In order to have a free hand to deal with the infighting, Mu'awiya had been obliged to beg a truce from Byzantium and to pay heavy tribute for the privilege. This was a godsend for the emperor Constans, who wisely used the period of respite to reorganize the military defense of what remained of his empire. Anatolia needed to be reinforced so that it could withstand the constant Arab incursions from northern Syria. It was divided into four sectors and each had its own standing army, made up in part from what was left of the eastern field armies combined with troops from Thrace (the region to the west of Constantinople), Armenia, and what was called the Obsequium, a collection of units that had been dedicated to the protection of emperors on campaign. Constans then sought to strengthen his alliances, first in Caucasia, where he toured in 660—61, and then in Italy, where he won the support of a leading Lombard prince. After a ceremonial visit to Rome in 663 he traveled to Syracuse in Sicily, where he spent the next six years raising money and overseeing the construction and manning of a large fleet by means of which he hoped to maintain Byzantine dominance over the Mediterranean and keep Africa in Byzantine hands.
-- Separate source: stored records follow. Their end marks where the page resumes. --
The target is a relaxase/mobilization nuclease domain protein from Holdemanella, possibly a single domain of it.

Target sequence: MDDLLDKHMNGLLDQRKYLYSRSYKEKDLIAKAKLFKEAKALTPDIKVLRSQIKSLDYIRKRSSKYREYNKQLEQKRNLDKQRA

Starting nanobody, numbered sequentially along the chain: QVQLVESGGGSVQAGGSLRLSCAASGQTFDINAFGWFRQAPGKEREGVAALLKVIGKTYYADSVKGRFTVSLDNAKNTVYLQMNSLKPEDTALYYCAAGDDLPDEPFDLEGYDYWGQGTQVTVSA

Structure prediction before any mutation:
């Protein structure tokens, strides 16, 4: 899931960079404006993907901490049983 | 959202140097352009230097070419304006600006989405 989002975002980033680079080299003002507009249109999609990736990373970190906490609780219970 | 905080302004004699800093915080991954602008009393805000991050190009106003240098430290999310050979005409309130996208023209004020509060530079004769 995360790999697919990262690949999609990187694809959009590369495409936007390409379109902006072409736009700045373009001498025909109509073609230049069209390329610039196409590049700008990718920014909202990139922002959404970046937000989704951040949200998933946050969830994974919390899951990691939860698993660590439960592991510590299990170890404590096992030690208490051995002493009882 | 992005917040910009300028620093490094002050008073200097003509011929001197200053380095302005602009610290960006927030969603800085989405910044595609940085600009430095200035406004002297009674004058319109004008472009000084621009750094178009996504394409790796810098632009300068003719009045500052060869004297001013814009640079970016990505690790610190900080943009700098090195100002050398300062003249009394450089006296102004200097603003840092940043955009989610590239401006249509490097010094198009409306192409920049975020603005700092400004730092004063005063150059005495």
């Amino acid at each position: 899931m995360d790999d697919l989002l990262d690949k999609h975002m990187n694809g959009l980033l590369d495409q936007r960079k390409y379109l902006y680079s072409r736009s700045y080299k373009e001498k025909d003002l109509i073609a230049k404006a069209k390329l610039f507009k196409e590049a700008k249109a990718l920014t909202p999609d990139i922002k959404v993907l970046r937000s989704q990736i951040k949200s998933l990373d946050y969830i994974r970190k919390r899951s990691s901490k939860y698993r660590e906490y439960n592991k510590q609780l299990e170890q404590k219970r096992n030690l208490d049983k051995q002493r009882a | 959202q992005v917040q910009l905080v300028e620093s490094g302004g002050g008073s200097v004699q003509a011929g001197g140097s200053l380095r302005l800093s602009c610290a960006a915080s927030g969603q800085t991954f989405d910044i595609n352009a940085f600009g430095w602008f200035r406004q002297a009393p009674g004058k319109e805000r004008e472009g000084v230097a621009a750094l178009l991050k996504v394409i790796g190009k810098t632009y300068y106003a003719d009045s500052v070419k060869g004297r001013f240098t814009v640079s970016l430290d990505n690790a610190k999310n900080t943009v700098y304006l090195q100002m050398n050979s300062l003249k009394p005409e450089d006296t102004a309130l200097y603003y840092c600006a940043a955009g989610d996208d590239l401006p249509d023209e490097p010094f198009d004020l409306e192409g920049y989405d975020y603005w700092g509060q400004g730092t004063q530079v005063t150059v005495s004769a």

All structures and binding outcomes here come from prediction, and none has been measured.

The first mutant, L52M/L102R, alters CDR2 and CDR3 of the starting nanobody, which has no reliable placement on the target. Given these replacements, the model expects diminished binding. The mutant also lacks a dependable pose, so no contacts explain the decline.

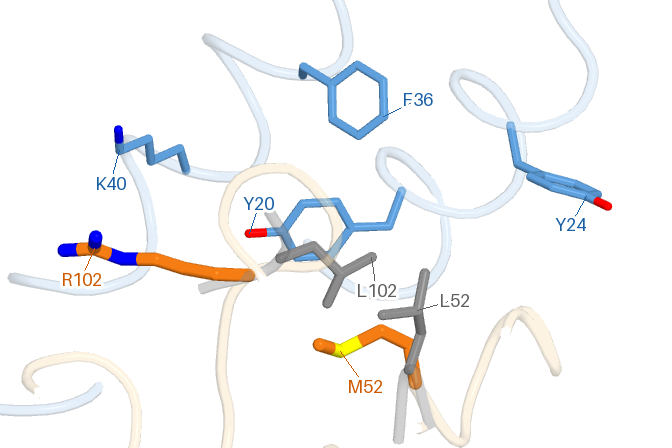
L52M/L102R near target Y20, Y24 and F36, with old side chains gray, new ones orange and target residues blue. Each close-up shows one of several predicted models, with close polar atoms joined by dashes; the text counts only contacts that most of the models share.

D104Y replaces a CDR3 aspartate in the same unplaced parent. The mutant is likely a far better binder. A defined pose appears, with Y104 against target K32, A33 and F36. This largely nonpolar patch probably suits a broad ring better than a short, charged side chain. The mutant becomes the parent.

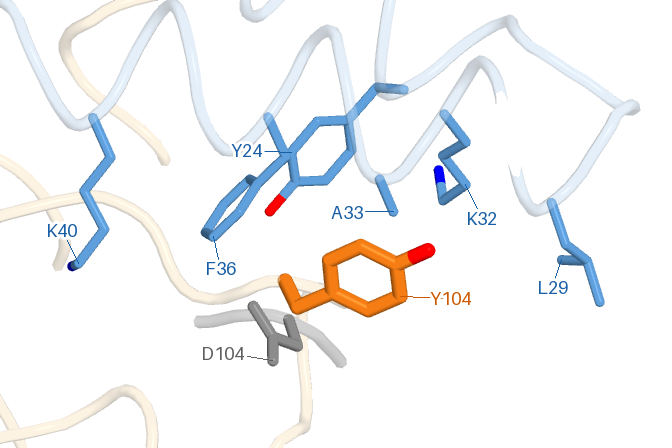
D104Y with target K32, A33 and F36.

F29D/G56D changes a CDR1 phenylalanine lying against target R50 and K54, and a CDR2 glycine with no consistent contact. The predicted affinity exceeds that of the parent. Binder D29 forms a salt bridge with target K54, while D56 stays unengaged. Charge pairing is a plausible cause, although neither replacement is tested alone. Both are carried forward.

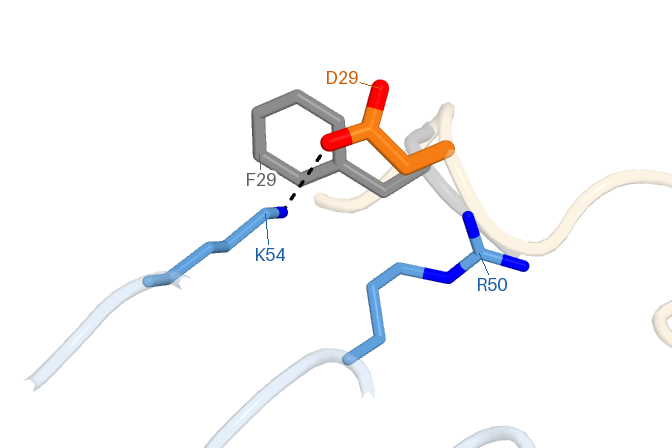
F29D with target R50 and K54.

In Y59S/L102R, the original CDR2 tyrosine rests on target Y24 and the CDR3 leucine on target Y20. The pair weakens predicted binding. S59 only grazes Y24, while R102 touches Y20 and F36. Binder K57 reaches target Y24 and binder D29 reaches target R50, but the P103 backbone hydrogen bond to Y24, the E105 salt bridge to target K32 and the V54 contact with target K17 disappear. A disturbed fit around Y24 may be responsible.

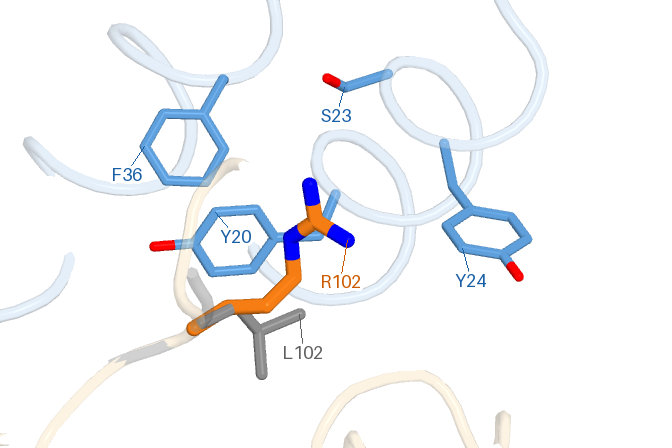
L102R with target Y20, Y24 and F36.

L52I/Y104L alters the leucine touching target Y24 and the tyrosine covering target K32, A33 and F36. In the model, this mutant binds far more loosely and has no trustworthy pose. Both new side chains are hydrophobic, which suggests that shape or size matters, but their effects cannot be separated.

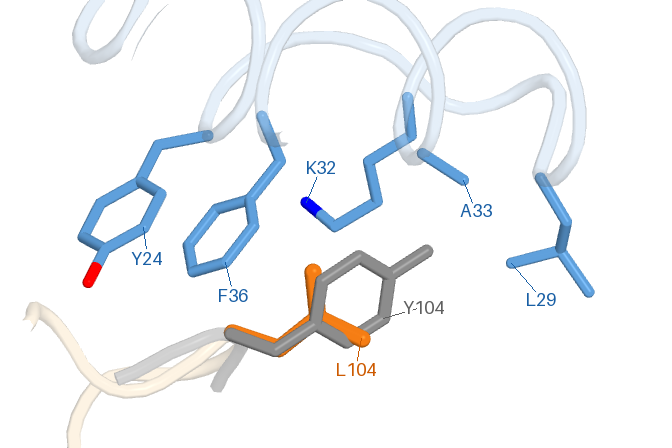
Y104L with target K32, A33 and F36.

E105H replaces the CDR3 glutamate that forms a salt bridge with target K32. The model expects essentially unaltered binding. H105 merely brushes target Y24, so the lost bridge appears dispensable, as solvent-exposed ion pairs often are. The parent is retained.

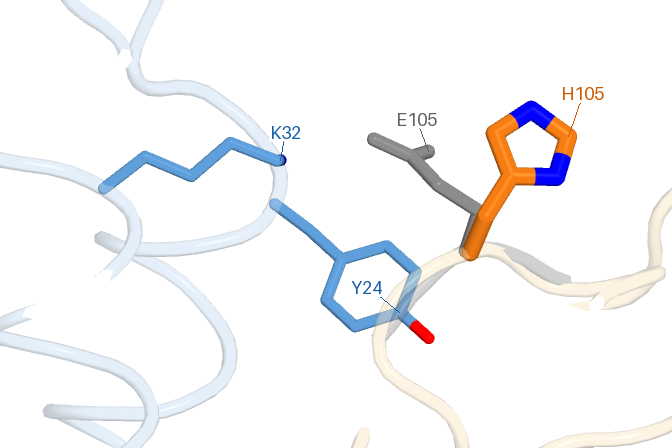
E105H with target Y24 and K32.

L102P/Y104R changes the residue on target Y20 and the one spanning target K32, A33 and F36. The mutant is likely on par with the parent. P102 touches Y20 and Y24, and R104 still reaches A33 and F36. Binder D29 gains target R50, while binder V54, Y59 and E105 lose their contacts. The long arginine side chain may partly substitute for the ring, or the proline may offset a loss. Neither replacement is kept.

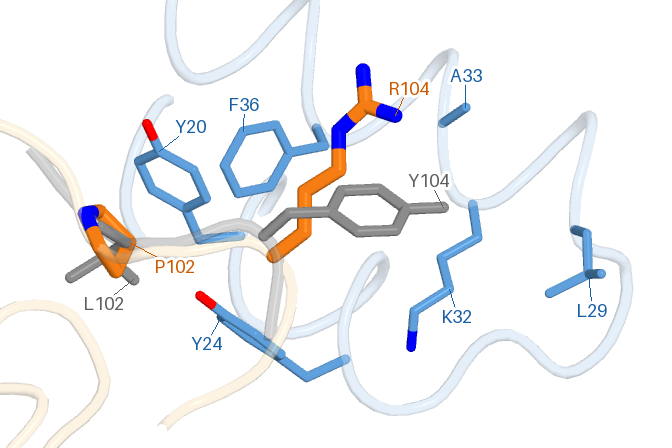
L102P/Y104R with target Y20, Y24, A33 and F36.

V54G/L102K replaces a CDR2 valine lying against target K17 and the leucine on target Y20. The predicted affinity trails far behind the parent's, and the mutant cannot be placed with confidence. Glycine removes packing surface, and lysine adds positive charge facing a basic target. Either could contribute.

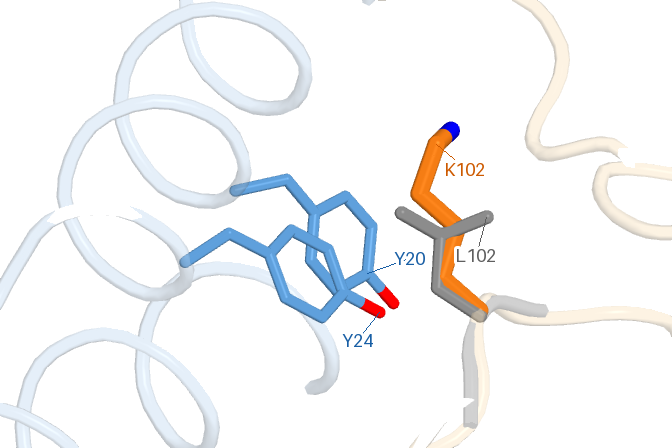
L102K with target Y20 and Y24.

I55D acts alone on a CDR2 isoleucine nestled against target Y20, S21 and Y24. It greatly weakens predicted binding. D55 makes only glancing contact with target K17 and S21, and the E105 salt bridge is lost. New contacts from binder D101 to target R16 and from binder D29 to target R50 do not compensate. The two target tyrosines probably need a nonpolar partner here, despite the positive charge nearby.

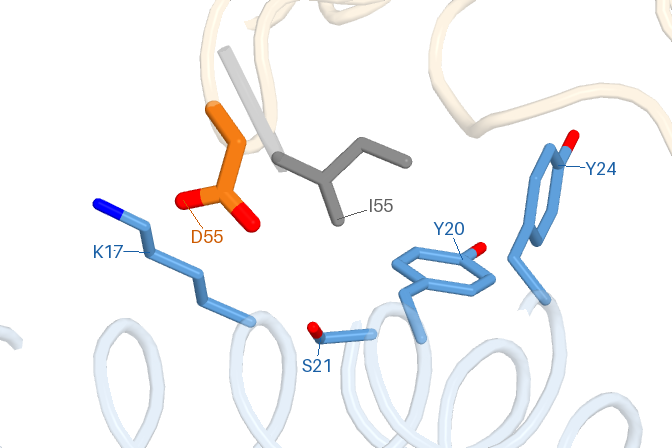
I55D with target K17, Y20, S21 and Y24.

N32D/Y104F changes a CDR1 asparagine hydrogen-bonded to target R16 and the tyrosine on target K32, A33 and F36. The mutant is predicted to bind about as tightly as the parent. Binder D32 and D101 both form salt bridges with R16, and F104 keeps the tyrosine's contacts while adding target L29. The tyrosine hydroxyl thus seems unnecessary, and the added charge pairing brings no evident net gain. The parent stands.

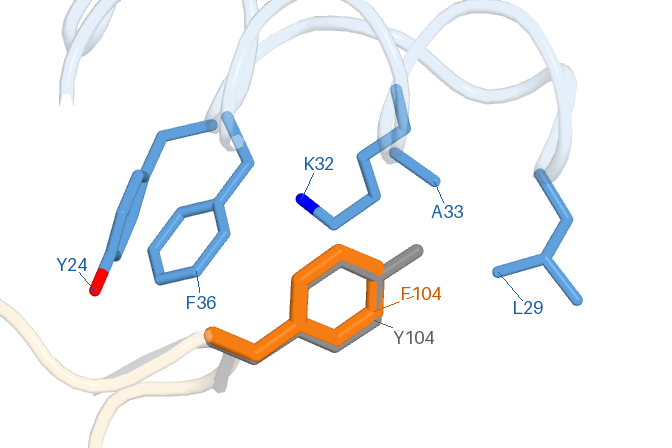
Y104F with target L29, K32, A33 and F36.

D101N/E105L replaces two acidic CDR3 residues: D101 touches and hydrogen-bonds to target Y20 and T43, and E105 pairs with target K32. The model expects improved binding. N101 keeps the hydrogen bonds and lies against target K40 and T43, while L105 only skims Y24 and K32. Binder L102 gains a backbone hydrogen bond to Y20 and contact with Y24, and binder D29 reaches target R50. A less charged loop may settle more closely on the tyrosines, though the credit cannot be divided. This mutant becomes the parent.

These measures served well his son, Constantine IV (668—85), who was able to draw upon them to defend Constantinople when the Arabs launched a new offensive in 668—70, not long after his accession.



One initiative that Mu'awiya instituted to try to bring about the stability of the empire ended up having precisely the opposite effect, in the beginning at least. When he nominated his own son as his successor, widespread fury erupted at what was interpreted as an attempt by the Umayyad family to monopolize power. There were other families, such as the Zubayrids and 'Alids, who thought they had an equal if not better claim to rule. And then there were those who opposed any move by a single family to assert their dominance, preferring that the sovereign be elected on the basis of merit and be bound by the dictates of God rather than by his own clan interests. Mu'awiya’s inauguration of dynastic rule provoked a second civil war that was even more destructive than the first—as one early Christian chronicler succinctly noted: “Waging countless great battles against each other, an innumerable multitude of men fell from each army in their communal warfare”3—and the slaughter continued for almost a decade (683-92). This gave a number of parties around the edges of the Arab empire the opportunity to throw off their allegiance, and it was a boon for Byzantium, since it gave them a further respite and obliged the Umayyads once more to make a truce so that they could wage war against their internal opponents.